### TO DO
An identical transcription of the records is required.

━━━━━━

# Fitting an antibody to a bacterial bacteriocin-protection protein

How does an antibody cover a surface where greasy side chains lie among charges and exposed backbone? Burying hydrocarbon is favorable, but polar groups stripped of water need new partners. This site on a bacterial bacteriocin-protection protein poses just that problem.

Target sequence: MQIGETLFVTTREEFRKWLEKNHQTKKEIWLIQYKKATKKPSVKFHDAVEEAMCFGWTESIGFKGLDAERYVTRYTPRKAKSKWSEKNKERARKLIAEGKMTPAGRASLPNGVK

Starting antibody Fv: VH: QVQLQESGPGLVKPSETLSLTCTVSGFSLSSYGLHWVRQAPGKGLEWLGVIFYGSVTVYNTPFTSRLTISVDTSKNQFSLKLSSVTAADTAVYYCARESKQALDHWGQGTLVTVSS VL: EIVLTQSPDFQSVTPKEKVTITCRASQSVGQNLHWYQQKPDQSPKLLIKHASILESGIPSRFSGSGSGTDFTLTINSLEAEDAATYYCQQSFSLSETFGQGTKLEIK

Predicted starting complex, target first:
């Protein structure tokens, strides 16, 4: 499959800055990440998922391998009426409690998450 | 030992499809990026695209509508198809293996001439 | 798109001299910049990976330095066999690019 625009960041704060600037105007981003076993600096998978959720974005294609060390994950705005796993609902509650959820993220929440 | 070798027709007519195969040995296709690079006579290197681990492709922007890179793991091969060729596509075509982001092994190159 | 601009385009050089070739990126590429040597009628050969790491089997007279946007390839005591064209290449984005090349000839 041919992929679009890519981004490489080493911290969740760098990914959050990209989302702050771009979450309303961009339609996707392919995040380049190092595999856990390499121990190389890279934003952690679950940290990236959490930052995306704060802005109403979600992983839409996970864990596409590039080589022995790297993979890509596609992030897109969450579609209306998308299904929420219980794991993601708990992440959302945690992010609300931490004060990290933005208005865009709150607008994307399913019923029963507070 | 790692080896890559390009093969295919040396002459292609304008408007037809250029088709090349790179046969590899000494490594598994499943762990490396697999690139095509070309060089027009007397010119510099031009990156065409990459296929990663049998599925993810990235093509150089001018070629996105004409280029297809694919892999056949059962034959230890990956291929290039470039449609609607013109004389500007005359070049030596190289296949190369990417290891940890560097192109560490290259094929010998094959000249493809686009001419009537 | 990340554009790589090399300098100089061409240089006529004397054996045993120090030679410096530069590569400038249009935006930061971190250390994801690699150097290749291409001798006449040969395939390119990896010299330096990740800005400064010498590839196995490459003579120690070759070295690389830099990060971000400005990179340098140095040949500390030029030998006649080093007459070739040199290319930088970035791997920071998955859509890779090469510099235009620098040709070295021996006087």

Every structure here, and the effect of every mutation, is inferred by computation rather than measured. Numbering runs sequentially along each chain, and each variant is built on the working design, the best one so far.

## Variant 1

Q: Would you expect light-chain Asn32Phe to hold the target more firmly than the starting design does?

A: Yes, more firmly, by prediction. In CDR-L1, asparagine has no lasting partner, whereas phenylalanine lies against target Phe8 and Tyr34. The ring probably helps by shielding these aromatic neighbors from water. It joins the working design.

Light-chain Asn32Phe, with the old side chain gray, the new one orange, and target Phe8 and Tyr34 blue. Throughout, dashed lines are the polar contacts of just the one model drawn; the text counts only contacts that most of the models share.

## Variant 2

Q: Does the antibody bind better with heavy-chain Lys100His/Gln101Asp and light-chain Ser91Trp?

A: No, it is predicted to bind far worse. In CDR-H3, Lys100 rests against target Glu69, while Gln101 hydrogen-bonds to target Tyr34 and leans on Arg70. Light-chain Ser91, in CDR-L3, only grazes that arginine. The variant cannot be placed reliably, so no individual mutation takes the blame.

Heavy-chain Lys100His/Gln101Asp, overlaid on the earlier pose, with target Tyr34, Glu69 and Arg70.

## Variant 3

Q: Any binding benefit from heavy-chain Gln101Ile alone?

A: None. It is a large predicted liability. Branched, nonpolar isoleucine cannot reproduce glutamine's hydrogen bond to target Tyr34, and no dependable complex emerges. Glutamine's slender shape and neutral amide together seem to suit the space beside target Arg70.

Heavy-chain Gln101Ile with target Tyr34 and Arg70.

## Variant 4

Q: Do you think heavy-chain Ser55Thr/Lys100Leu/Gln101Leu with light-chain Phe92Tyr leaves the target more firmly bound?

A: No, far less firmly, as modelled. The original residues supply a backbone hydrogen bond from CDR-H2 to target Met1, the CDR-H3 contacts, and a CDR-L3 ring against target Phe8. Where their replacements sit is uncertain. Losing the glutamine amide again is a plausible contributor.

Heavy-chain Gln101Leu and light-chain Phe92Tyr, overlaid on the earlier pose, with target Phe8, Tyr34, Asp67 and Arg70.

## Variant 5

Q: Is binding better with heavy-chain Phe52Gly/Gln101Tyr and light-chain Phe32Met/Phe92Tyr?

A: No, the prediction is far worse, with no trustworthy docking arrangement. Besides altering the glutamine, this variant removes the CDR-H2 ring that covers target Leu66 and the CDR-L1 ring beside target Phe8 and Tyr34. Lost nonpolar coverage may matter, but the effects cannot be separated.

━━━━━━

### RESPONSE TO THIS EXERCISE
# Fitting an antibody to a bacterial bacteriocin-protection protein

How does an antibody cover a surface where greasy side chains lie among charges and exposed backbone? Burying hydrocarbon is favorable, but polar groups stripped of water need new partners. This site on a bacterial bacteriocin-protection protein poses just that problem.

Target sequence: MQIGETLFVTTREEFRKWLEKNHQTKKEIWLIQYKKATKKPSVKFHDAVEEAMCFGWTESIGFKGLDAERYVTRYTPRKAKSKWSEKNKERARKLIAEGKMTPAGRASLPNGVK

Starting antibody Fv: VH: QVQLQESGPGLVKPSETLSLTCTVSGFSLSSYGLHWVRQAPGKGLEWLGVIFYGSVTVYNTPFTSRLTISVDTSKNQFSLKLSSVTAADTAVYYCARESKQALDHWGQGTLVTVSS VL: EIVLTQSPDFQSVTPKEKVTITCRASQSVGQNLHWYQQKPDQSPKLLIKHASILESGIPSRFSGSGSGTDFTLTINSLEAEDAATYYCQQSFSLSETFGQGTKLEIK

Predicted starting complex, target first:
């Protein structure tokens, strides 16, 4: 499959800055990440998922391998009426409690998450 | 030992499809990026695209509508198809293996001439 | 798109001299910049990976330095066999690019 625009960041704060600037105007981003076993600096998978959720974005294609060390994950705005796993609902509650959820993220929440 | 070798027709007519195969040995296709690079006579290197681990492709922007890179793991091969060729596509075509982001092994190159 | 601009385009050089070739990126590429040597009628050969790491089997007279946007390839005591064209290449984005090349000839 041919992929679009890519981004490489080493911290969740760098990914959050990209989302702050771009979450309303961009339609996707392919995040380049190092595999856990390499121990190389890279934003952690679950940290990236959490930052995306704060802005109403979600992983839409996970864990596409590039080589022995790297993979890509596609992030897109969450579609209306998308299904929420219980794991993601708990992440959302945690992010609300931490004060990290933005208005865009709150607008994307399913019923029963507070 | 790692080896890559390009093969295919040396002459292609304008408007037809250029088709090349790179046969590899000494490594598994499943762990490396697999690139095509070309060089027009007397010119510099031009990156065409990459296929990663049998599925993810990235093509150089001018070629996105004409280029297809694919892999056949059962034959230890990956291929290039470039449609609607013109004389500007005359070049030596190289296949190369990417290891940890560097192109560490290259094929010998094959000249493809686009001419009537 | 990340554009790589090399300098100089061409240089006529004397054996045993120090030679410096530069590569400038249009935006930061971190250390994801690699150097290749291409001798006449040969395939390119990896010299330096990740800005400064010498590839196995490459003579120690070759070295690389830099990060971000400005990179340098140095040949500390030029030998006649080093007459070739040199290319930088970035791997920071998955859509890779090469510099235009620098040709070295021996006087």

Every structure here, and the effect of every mutation, is inferred by computation rather than measured. Numbering runs sequentially along each chain, and each variant is built on the working design, the best one so far.

## Variant 1

Q: Would you expect light-chain Asn32Phe to hold the target more firmly than the starting design does?

A: Yes, more firmly, by prediction. In CDR-L1, asparagine has no lasting partner, whereas phenylalanine lies against target Phe8 and Tyr34. The ring probably helps by shielding these aromatic neighbors from water. It joins the working design.

Light-chain Asn32Phe, with the old side chain gray, the new one orange, and target Phe8 and Tyr34 blue. Throughout, dashed lines are the polar contacts of just the one model drawn; the text counts only contacts that most of the models share.

## Variant 2

Q: Does the antibody bind better with heavy-chain Lys100His/Gln101Asp and light-chain Ser91Trp?

A: No, it is predicted to bind far worse. In CDR-H3, Lys100 rests against target Glu69, while Gln101 hydrogen-bonds to target Tyr34 and leans on Arg70. Light-chain Ser91, in CDR-L3, only grazes that arginine. The variant cannot be placed reliably, so no individual mutation takes the blame.

Heavy-chain Lys100His/Gln101Asp, overlaid on the earlier pose, with target Tyr34, Glu69 and Arg70.

## Variant 3

Q: Any binding benefit from heavy-chain Gln101Ile alone?

A: None. It is a large predicted liability. Branched, nonpolar isoleucine cannot reproduce glutamine's hydrogen bond to target Tyr34, and no dependable complex emerges. Glutamine's slender shape and neutral amide together seem to suit the space beside target Arg70.

Heavy-chain Gln101Ile with target Tyr34 and Arg70.

## Variant 4

Q: Do you think heavy-chain Ser55Thr/Lys100Leu/Gln101Leu with light-chain Phe92Tyr leaves the target more firmly bound?

A: No, far less firmly, as modelled. The original residues supply a backbone hydrogen bond from CDR-H2 to target Met1, the CDR-H3 contacts, and a CDR-L3 ring against target Phe8. Where their replacements sit is uncertain. Losing the glutamine amide again is a plausible contributor.

Heavy-chain Gln101Leu and light-chain Phe92Tyr, overlaid on the earlier pose, with target Phe8, Tyr34, Asp67 and Arg70.

## Variant 5

Q: Is binding better with heavy-chain Phe52Gly/Gln101Tyr and light-chain Phe32Met/Phe92Tyr?

A: No, the prediction is far worse, with no trustworthy docking arrangement. Besides altering the glutamine, this variant removes the CDR-H2 ring that covers target Leu66 and the CDR-L1 ring beside target Phe8 and Tyr34. Lost nonpolar coverage may matter, but the effects cannot be separated.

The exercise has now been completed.